** TASK DATA follows **

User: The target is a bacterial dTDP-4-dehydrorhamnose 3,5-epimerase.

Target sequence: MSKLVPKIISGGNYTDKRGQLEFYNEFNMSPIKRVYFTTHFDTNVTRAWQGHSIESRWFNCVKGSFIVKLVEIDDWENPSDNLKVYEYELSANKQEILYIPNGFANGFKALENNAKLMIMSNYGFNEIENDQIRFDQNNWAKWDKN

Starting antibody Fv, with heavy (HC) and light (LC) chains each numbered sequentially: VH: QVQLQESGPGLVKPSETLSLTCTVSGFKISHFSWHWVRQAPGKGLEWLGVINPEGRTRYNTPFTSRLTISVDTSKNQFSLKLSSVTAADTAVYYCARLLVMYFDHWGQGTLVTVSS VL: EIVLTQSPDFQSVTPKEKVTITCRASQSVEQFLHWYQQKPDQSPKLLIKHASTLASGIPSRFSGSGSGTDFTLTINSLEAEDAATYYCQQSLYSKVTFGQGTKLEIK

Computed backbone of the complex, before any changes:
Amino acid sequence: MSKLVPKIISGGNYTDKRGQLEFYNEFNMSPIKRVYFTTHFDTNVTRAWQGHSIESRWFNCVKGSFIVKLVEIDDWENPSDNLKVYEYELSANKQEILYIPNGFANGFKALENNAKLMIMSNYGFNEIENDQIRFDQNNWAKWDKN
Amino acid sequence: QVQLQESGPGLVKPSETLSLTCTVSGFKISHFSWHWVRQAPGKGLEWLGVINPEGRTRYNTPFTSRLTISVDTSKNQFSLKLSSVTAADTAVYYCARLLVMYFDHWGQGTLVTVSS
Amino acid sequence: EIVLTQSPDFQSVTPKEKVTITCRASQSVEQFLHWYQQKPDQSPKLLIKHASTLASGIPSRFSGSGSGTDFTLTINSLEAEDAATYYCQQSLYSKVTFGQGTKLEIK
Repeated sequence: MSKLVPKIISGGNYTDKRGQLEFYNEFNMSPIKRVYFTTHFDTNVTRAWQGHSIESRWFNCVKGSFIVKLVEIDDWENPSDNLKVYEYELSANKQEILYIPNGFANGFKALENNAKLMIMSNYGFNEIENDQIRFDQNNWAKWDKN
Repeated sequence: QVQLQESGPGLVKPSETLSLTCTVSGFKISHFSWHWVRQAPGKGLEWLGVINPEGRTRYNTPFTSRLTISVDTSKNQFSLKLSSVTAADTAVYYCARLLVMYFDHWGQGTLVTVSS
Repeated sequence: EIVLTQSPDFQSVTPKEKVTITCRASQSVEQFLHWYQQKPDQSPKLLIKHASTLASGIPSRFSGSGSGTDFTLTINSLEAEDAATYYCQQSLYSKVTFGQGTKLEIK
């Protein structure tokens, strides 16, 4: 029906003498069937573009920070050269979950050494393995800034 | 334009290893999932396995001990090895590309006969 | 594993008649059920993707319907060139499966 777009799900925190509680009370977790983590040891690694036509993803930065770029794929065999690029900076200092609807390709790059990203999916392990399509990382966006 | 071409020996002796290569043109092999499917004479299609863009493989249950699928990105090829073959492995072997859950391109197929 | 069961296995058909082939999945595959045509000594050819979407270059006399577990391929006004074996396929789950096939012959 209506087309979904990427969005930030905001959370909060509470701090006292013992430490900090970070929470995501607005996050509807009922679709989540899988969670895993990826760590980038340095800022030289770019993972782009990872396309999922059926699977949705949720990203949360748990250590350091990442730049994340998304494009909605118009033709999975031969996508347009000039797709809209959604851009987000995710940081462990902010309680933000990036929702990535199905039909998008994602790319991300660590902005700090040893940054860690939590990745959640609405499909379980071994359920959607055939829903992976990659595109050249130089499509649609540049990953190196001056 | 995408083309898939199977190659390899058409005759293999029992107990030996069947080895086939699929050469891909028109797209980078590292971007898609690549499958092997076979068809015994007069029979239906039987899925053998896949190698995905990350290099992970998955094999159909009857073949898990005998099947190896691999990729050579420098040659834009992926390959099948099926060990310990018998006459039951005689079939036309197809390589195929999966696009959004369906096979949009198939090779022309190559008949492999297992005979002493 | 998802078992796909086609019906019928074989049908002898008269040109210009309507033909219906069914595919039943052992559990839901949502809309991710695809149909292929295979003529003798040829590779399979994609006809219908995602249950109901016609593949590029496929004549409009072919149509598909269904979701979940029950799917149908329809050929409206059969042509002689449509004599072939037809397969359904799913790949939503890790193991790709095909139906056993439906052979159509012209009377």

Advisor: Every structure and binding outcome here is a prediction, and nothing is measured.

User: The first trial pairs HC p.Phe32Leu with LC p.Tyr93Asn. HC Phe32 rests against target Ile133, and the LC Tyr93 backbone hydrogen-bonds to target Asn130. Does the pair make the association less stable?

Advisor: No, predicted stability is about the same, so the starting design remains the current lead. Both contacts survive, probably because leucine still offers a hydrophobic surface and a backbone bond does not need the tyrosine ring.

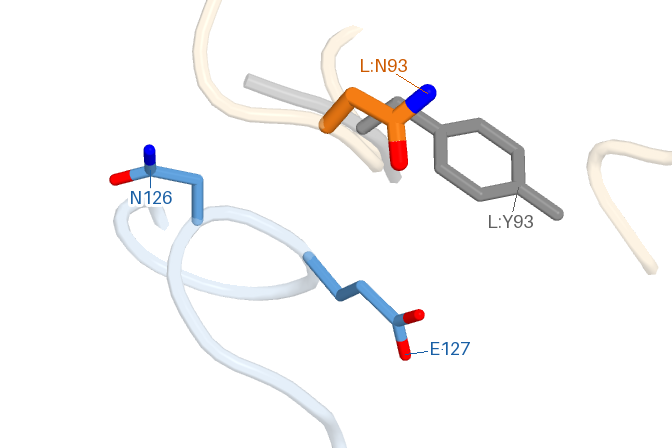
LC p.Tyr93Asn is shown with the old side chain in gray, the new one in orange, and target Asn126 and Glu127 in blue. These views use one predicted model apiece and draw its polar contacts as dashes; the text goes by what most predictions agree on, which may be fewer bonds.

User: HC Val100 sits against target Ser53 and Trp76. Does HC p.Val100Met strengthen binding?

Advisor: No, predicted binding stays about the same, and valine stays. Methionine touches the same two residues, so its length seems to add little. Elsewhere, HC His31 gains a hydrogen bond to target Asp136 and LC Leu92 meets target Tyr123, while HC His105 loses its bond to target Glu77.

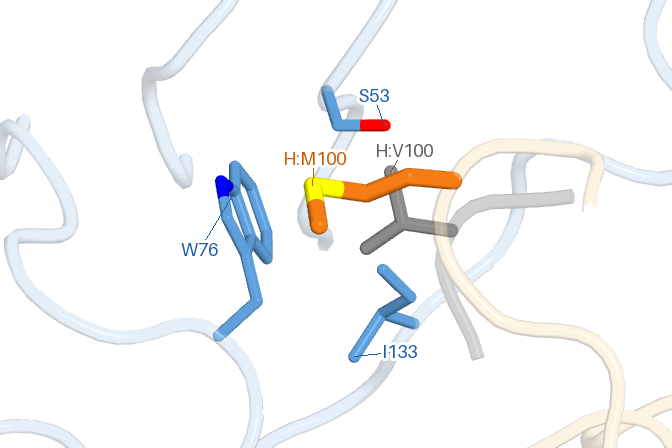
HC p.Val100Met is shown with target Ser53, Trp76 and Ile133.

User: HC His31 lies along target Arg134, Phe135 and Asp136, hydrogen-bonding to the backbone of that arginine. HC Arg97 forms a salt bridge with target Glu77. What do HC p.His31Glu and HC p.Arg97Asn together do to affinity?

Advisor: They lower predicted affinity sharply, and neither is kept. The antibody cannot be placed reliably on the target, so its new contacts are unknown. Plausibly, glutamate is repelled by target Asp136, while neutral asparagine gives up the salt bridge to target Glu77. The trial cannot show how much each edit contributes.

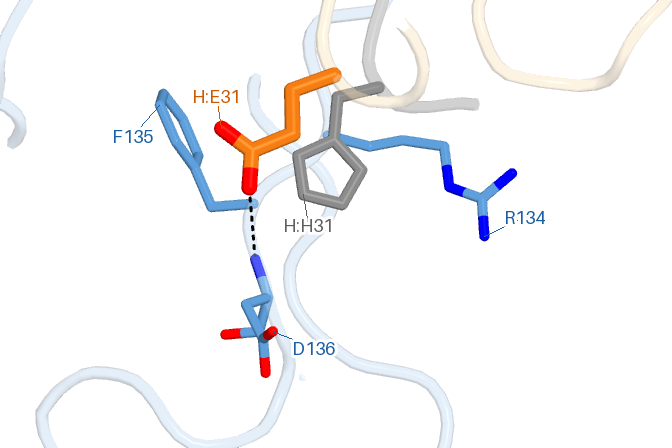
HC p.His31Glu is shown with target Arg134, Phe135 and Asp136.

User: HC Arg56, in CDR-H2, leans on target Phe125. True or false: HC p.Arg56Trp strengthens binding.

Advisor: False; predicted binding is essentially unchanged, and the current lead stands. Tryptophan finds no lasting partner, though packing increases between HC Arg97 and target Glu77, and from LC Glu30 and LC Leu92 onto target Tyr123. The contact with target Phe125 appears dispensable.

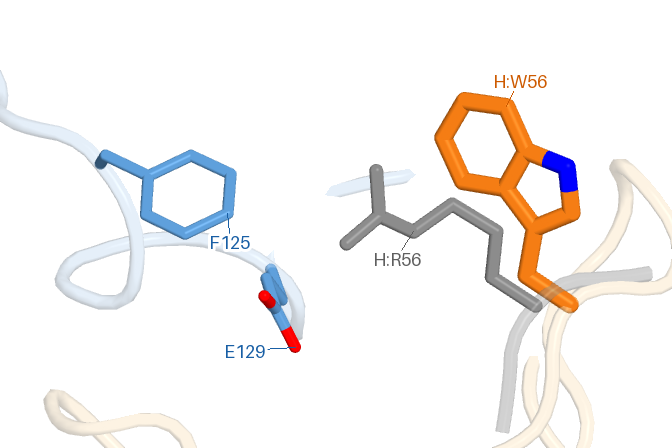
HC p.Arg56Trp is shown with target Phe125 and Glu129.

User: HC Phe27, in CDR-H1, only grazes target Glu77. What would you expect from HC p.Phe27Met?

** End of TASK DATA **

• **TASK PROMPT**
Please copy out every line of the preceding listing that carries "each".

• **WRITTEN ANSWER**
Starting antibody Fv, with heavy (HC) and light (LC) chains each numbered sequentially: VH: QVQLQESGPGLVKPSETLSLTCTVSGFKISHFSWHWVRQAPGKGLEWLGVINPEGRTRYNTPFTSRLTISVDTSKNQFSLKLSSVTAADTAVYYCARLLVMYFDHWGQGTLVTVSS VL: EIVLTQSPDFQSVTPKEKVTITCRASQSVEQFLHWYQQKPDQSPKLLIKHASTLASGIPSRFSGSGSGTDFTLTINSLEAEDAATYYCQQSLYSKVTFGQGTKLEIK
Advisor: They lower predicted affinity sharply, and neither is kept. The antibody cannot be placed reliably on the target, so its new contacts are unknown. Plausibly, glutamate is repelled by target Asp136, while neutral asparagine gives up the salt bridge to target Glu77. The trial cannot show how much each edit contributes.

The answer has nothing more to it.